Information shown ::
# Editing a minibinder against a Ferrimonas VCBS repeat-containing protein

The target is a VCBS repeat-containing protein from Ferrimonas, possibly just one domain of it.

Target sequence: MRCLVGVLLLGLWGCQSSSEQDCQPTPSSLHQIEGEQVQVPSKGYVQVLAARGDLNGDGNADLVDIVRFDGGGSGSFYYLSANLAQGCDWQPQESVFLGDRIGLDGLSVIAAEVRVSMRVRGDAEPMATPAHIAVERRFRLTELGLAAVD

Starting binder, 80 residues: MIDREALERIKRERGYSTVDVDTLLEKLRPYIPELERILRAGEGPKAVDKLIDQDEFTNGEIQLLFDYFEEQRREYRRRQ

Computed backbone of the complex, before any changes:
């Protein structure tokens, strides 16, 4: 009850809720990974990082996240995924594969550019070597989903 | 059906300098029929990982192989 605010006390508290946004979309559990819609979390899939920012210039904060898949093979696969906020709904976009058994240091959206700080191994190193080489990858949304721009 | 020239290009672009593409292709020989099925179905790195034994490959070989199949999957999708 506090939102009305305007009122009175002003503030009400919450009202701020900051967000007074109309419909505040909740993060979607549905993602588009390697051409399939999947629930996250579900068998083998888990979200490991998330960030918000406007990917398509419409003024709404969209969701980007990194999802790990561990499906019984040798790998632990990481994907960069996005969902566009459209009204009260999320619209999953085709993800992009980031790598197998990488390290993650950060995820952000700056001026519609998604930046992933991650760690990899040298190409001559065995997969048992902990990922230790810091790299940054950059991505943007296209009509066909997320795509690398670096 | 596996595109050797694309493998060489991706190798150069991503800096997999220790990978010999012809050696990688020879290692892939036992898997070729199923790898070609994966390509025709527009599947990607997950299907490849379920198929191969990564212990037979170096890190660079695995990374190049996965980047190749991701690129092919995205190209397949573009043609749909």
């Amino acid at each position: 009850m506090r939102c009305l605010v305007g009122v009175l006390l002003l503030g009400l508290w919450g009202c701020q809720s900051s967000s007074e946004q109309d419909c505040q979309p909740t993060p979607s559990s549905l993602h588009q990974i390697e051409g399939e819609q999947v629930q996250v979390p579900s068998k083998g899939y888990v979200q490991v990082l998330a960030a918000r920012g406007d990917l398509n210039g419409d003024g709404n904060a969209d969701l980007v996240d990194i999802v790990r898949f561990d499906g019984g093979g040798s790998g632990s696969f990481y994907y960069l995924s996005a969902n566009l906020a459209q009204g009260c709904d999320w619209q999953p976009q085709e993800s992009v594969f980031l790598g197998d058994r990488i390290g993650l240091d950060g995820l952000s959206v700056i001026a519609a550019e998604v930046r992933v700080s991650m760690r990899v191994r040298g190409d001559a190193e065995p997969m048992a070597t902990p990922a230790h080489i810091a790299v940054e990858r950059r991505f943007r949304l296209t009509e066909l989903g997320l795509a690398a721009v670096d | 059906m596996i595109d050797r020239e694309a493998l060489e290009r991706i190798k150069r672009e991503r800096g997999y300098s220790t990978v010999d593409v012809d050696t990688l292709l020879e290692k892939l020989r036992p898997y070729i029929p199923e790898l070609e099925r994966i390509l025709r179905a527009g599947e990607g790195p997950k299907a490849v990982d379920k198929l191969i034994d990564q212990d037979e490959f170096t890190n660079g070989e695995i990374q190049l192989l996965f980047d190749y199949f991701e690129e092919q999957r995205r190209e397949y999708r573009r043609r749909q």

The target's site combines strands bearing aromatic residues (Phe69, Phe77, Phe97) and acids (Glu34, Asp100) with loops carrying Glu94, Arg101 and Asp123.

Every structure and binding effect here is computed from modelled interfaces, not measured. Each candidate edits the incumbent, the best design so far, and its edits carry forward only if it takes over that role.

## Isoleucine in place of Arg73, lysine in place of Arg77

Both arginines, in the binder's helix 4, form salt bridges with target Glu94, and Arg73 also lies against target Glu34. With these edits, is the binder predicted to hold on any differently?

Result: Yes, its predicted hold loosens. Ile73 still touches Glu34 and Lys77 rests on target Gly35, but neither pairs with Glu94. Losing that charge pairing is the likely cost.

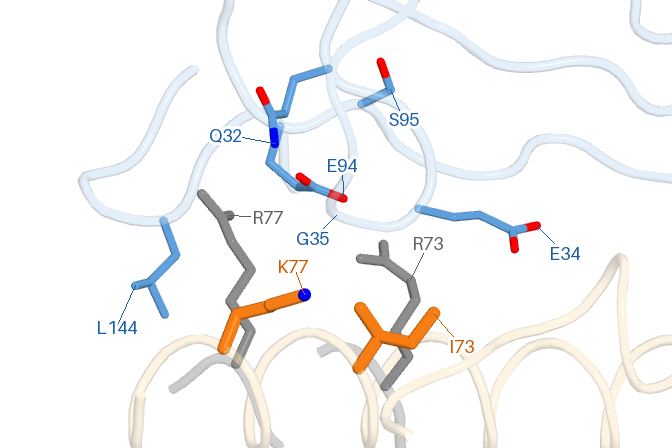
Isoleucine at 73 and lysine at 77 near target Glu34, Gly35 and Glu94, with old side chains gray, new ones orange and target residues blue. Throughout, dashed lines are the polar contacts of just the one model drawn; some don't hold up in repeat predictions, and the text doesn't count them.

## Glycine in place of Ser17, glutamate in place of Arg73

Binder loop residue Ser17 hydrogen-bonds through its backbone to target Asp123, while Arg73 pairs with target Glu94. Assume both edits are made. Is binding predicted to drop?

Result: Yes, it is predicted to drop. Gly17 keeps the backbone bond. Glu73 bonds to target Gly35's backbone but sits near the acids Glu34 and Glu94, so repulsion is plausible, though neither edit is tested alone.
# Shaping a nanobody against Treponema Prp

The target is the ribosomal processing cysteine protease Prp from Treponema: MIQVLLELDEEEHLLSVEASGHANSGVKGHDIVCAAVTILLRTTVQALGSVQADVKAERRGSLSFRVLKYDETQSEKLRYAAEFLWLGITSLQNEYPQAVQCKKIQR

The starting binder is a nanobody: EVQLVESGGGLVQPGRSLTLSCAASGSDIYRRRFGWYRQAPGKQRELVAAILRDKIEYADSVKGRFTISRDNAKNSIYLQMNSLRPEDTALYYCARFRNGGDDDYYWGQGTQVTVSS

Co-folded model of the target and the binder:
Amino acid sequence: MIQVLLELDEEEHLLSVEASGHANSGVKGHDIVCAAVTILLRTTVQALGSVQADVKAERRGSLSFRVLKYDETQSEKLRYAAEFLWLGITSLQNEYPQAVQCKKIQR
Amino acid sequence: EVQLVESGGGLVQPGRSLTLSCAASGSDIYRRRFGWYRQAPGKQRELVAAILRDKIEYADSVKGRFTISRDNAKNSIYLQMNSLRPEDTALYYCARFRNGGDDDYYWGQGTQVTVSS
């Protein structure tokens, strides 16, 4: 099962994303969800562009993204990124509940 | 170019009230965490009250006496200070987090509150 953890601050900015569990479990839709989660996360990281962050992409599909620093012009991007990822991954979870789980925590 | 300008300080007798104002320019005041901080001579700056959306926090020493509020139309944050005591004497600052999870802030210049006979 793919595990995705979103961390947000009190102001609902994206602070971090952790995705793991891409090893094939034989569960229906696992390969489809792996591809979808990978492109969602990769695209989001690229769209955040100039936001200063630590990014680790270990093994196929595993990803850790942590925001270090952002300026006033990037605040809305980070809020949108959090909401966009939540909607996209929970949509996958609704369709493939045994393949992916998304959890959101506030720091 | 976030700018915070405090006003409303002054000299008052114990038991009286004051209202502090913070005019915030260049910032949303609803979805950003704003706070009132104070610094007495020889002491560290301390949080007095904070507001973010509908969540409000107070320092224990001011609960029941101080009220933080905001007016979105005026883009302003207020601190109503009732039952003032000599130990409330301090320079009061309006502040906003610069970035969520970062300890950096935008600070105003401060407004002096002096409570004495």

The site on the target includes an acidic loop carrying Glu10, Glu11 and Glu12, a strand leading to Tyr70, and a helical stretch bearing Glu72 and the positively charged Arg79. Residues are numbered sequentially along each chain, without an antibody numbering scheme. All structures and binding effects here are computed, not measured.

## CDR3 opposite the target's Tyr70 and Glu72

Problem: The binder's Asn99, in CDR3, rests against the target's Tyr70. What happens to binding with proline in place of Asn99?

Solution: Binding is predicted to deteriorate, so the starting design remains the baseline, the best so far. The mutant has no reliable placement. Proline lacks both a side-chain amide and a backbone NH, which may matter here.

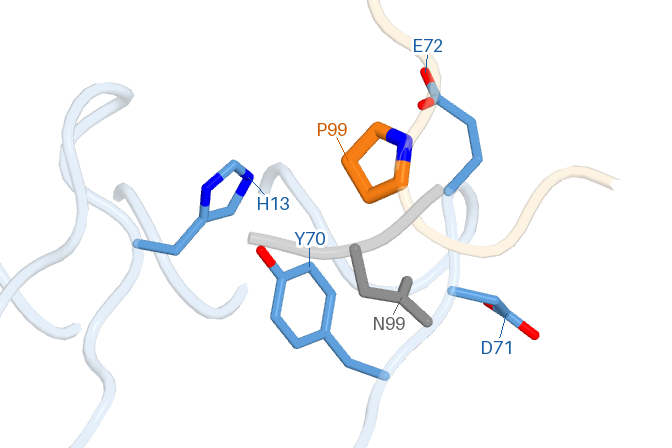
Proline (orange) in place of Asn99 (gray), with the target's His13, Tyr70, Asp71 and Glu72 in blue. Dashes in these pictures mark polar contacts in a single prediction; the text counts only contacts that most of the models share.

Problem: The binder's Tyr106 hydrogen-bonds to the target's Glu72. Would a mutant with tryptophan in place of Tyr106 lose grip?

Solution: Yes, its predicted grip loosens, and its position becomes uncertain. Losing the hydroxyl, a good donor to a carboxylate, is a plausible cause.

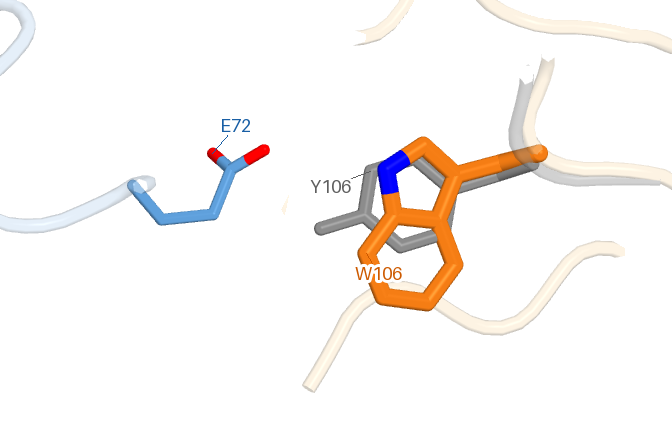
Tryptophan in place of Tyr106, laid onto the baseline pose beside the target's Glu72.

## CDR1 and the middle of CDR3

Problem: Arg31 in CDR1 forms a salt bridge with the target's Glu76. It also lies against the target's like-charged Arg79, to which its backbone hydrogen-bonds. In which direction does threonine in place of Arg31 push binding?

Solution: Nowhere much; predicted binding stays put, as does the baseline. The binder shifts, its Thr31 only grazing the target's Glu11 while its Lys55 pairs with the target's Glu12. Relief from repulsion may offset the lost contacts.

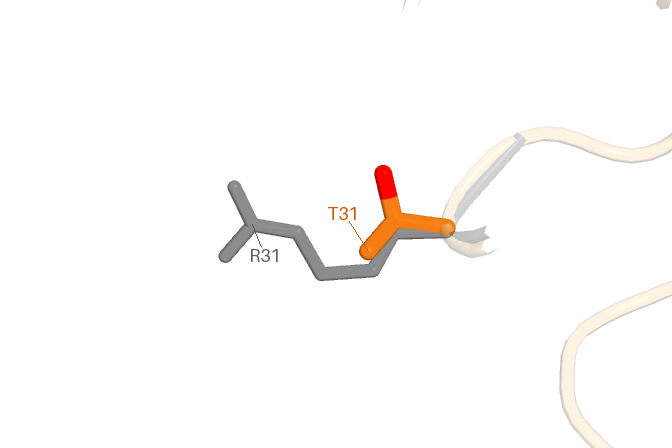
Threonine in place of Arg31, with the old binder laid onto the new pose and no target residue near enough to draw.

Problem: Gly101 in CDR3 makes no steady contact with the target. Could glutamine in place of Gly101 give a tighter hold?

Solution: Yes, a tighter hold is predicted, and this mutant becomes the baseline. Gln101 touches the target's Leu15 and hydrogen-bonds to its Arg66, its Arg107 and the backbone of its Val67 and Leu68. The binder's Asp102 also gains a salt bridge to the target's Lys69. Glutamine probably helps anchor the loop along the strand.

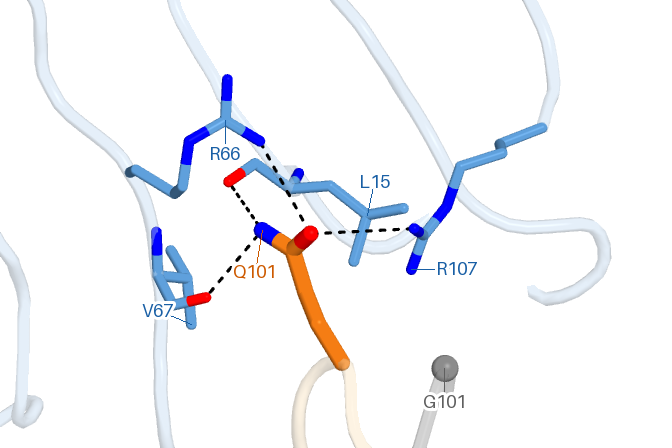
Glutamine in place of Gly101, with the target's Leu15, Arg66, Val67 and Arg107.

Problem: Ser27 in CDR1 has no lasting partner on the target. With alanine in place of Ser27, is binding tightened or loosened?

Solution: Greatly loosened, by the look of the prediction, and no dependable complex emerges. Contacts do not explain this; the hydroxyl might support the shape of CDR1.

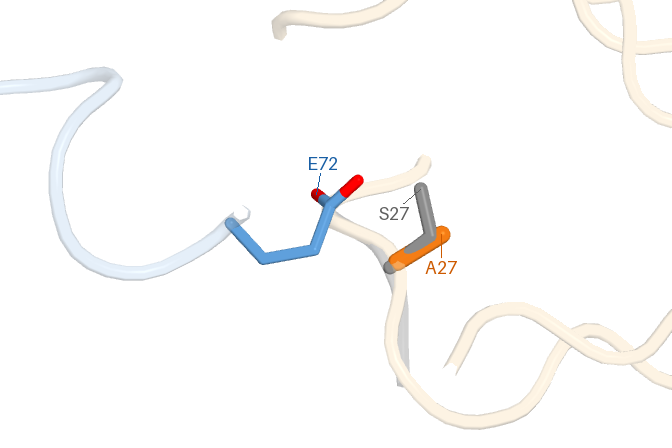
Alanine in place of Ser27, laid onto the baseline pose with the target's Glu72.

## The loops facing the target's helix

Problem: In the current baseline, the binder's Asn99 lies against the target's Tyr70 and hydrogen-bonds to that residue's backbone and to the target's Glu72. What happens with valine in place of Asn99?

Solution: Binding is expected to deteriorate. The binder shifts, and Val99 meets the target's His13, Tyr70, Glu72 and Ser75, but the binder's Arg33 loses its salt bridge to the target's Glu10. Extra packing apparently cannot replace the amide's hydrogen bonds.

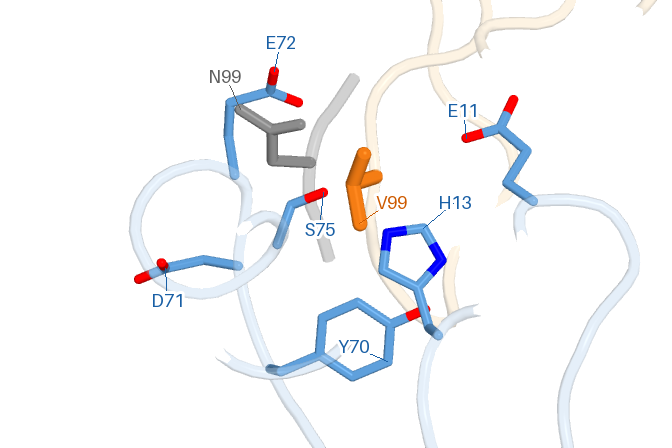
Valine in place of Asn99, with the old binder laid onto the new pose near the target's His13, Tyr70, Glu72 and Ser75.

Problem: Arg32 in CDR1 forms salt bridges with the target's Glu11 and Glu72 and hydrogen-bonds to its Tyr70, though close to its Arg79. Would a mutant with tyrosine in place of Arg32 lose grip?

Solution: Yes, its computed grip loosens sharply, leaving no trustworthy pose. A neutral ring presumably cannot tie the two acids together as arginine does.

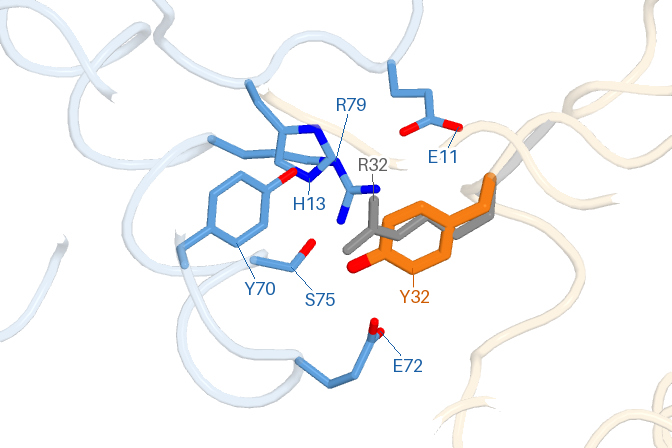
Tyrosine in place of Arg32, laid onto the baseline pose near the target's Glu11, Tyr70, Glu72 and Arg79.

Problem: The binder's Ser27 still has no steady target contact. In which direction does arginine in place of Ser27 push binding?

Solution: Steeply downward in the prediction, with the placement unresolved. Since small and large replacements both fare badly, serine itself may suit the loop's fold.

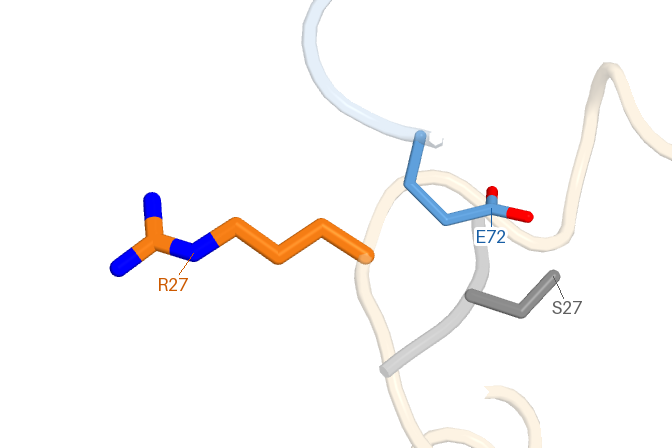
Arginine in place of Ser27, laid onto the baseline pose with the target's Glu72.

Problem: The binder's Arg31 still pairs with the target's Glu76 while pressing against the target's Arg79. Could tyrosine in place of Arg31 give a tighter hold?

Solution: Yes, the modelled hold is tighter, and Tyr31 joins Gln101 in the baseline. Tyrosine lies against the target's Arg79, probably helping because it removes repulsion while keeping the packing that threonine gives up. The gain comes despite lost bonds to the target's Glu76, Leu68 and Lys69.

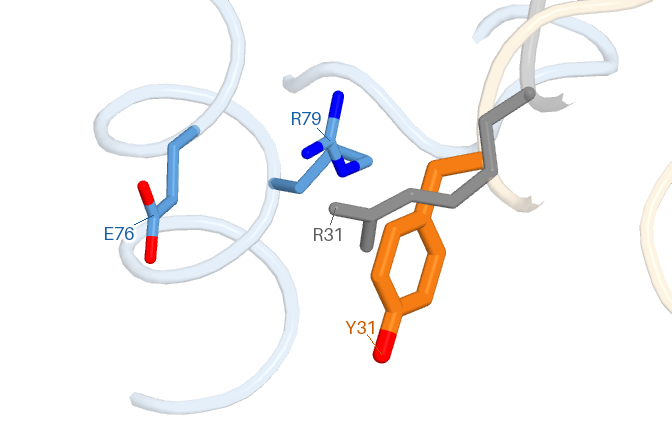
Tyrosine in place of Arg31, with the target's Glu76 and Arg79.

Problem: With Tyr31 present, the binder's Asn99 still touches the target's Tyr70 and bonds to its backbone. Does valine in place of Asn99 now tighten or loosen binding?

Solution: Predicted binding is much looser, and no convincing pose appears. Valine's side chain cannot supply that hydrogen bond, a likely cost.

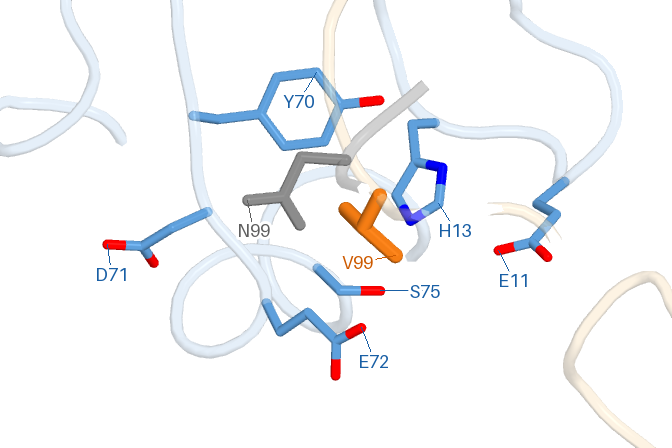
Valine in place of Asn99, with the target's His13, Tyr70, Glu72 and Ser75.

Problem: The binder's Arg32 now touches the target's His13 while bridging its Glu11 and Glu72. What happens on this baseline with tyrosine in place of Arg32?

Your objective :: The reply should hold the entries above from the line with "Problem: The binder's Tyr106" to the line with "## CDR1 and the middle of CDR3", duplicated exactly, pictures excluded.

Response to the exercise ::
Problem: The binder's Tyr106 hydrogen-bonds to the target's Glu72. Would a mutant with tryptophan in place of Tyr106 lose grip?

Solution: Yes, its predicted grip loosens, and its position becomes uncertain. Losing the hydroxyl, a good donor to a carboxylate, is a plausible cause.

Tryptophan in place of Tyr106, laid onto the baseline pose beside the target's Glu72.

## CDR1 and the middle of CDR3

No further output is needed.